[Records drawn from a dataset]
§

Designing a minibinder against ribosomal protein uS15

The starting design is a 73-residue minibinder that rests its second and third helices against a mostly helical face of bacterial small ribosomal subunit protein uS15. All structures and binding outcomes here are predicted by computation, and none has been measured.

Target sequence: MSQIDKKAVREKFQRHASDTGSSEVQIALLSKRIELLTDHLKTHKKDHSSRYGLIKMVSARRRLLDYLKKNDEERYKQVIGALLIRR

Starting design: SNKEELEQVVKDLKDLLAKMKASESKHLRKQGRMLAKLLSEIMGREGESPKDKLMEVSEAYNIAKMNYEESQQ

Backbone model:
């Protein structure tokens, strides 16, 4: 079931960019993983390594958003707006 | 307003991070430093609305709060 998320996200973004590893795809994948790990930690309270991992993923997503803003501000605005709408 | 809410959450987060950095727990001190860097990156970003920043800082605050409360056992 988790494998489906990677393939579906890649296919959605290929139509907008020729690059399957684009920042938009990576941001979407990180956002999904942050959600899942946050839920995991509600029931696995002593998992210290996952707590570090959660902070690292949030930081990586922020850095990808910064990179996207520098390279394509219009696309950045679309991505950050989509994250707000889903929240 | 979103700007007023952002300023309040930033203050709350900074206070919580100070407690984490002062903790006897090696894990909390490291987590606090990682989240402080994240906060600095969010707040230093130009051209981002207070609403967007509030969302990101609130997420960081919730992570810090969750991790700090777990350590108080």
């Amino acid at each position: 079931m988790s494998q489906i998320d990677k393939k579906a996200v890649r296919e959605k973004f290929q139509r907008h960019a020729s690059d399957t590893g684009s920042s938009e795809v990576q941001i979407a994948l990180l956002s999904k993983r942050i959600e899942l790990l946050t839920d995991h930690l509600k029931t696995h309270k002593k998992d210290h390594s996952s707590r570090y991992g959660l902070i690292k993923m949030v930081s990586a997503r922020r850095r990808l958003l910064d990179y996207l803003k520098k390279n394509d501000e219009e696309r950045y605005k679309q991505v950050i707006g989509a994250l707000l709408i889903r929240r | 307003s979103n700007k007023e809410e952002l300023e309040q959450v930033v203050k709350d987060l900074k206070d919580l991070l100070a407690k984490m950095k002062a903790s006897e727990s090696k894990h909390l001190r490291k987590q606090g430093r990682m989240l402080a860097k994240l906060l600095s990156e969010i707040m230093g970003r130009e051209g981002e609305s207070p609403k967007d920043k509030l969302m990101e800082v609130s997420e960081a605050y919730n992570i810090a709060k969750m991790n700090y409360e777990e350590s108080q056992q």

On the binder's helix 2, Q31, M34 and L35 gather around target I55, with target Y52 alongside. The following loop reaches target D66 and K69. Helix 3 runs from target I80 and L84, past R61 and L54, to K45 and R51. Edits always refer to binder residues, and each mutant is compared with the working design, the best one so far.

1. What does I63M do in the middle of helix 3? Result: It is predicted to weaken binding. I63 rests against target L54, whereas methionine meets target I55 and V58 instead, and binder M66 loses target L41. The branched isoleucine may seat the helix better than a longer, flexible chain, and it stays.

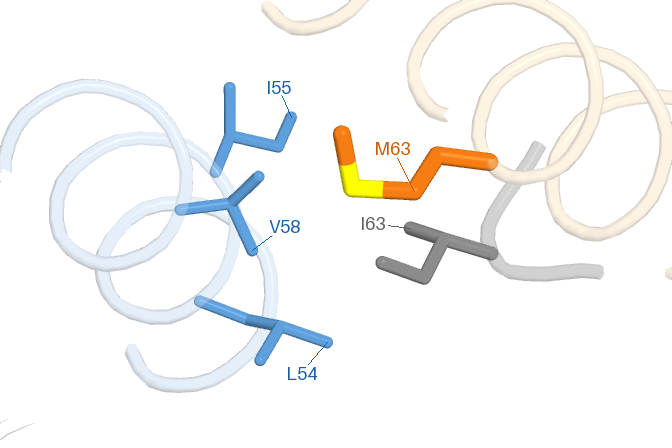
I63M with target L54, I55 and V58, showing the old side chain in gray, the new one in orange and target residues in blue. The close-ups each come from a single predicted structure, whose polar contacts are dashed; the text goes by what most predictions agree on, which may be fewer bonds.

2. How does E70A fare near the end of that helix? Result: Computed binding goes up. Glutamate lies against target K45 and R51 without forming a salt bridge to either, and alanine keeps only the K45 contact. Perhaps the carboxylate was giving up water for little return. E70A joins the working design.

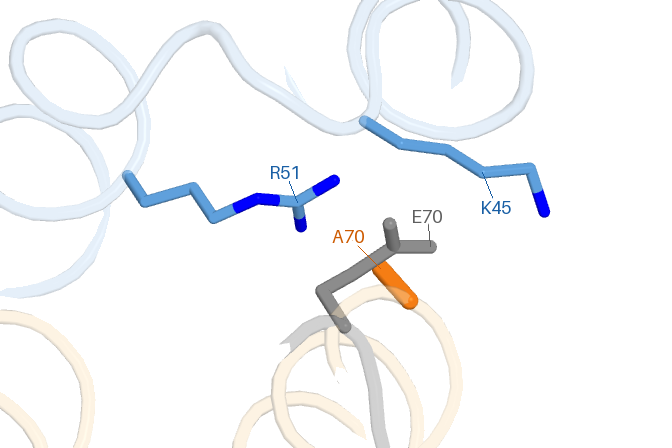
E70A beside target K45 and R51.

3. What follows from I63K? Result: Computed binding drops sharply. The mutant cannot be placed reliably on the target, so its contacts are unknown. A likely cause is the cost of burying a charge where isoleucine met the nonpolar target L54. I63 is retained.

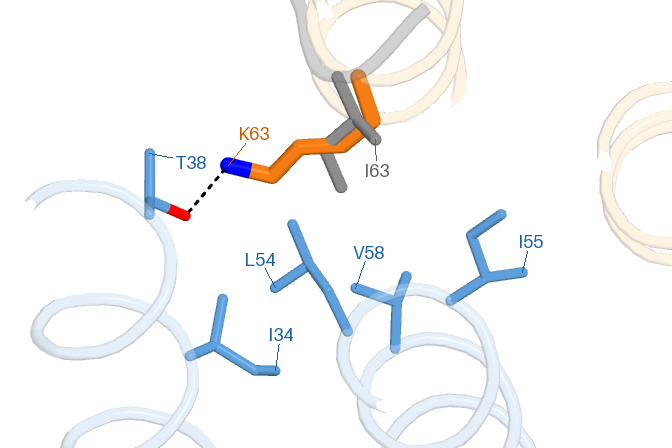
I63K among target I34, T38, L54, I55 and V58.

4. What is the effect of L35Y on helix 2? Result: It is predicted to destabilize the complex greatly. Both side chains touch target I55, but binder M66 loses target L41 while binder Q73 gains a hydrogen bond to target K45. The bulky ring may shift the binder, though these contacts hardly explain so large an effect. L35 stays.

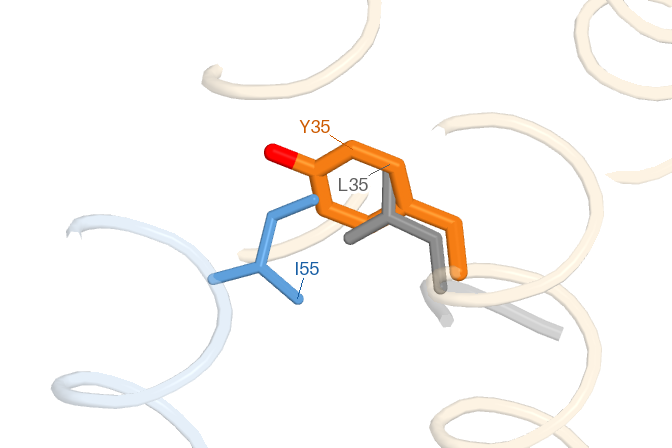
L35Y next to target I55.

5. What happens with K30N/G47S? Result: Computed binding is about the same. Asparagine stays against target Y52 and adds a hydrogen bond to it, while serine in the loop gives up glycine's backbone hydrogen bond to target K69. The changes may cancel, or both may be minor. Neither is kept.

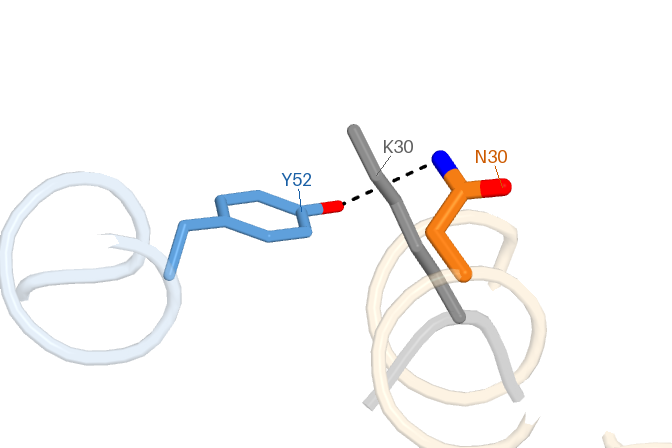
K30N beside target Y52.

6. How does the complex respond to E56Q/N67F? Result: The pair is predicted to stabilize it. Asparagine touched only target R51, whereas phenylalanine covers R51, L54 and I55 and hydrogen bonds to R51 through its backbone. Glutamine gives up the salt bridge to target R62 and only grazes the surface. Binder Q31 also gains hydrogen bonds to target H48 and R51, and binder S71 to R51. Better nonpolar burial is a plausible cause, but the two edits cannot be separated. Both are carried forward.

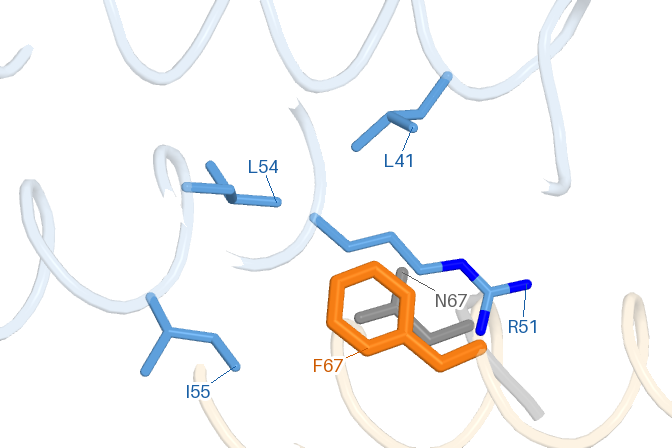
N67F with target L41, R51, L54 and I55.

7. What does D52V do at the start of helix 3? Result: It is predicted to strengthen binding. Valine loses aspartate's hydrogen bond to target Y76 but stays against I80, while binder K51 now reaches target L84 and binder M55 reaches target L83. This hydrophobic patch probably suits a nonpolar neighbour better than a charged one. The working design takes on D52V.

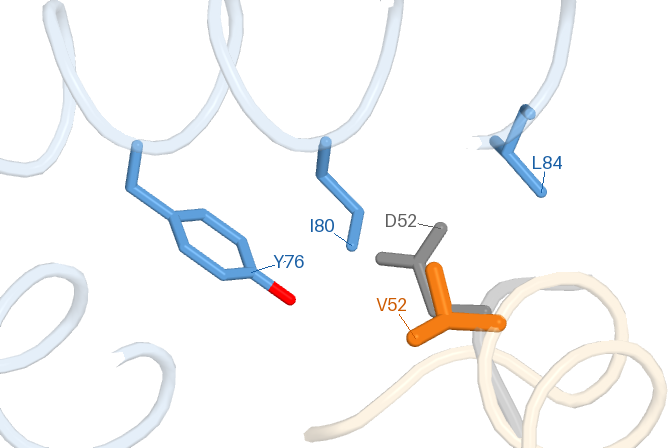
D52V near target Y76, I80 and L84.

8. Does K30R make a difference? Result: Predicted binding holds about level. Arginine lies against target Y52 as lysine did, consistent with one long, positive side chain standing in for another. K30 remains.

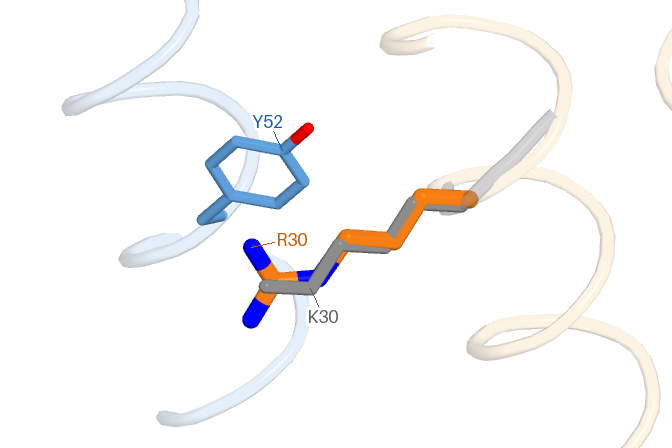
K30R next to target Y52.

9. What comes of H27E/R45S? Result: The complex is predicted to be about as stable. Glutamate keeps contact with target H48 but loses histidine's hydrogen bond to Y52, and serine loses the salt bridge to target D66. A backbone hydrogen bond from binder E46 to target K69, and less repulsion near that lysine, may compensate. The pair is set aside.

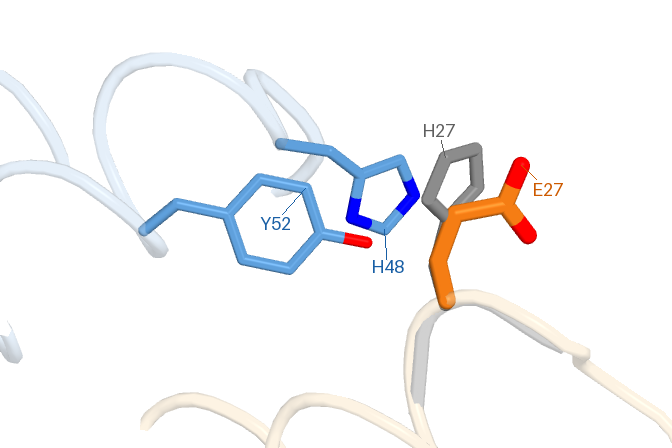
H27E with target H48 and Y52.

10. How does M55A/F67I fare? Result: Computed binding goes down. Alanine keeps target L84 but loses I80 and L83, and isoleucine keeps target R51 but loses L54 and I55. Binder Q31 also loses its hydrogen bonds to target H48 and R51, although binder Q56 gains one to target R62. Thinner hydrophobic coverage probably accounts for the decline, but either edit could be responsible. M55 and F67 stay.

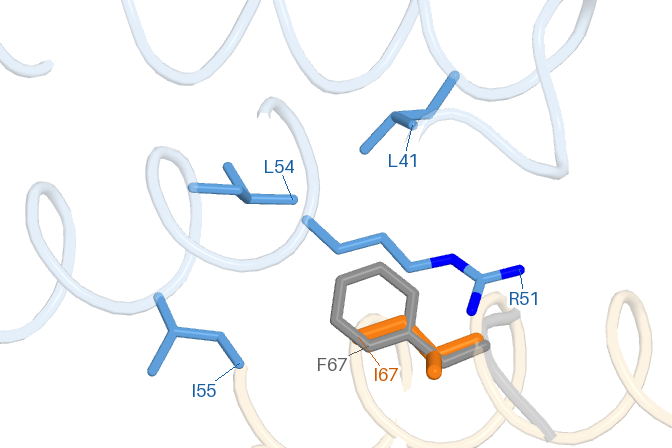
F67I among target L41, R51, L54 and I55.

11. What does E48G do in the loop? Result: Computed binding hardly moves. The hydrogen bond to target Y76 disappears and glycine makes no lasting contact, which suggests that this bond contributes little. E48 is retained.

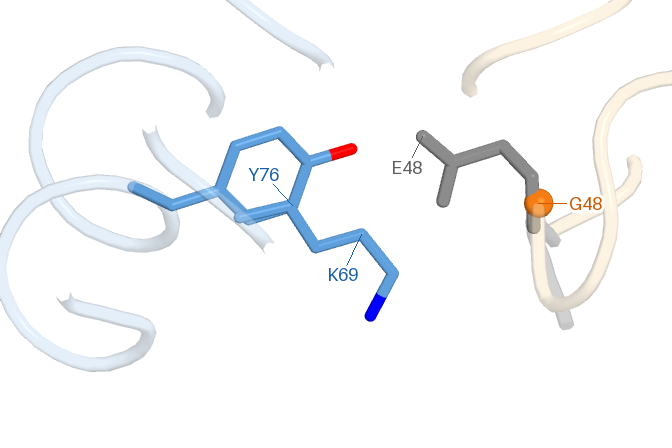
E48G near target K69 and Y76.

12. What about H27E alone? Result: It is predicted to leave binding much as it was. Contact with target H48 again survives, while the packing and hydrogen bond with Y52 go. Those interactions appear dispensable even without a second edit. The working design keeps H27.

§

*Task statement*
Nothing but the lines from the one with "6. How does" up to and including the one with "N67F with target L41, R51, L54 and I55." should be printed, exactly as they read above. Please keep the pictures out.

*Answer box*
6. How does the complex respond to E56Q/N67F? Result: The pair is predicted to stabilize it. Asparagine touched only target R51, whereas phenylalanine covers R51, L54 and I55 and hydrogen bonds to R51 through its backbone. Glutamine gives up the salt bridge to target R62 and only grazes the surface. Binder Q31 also gains hydrogen bonds to target H48 and R51, and binder S71 to R51. Better nonpolar burial is a plausible cause, but the two edits cannot be separated. Both are carried forward.

N67F with target L41, R51, L54 and I55.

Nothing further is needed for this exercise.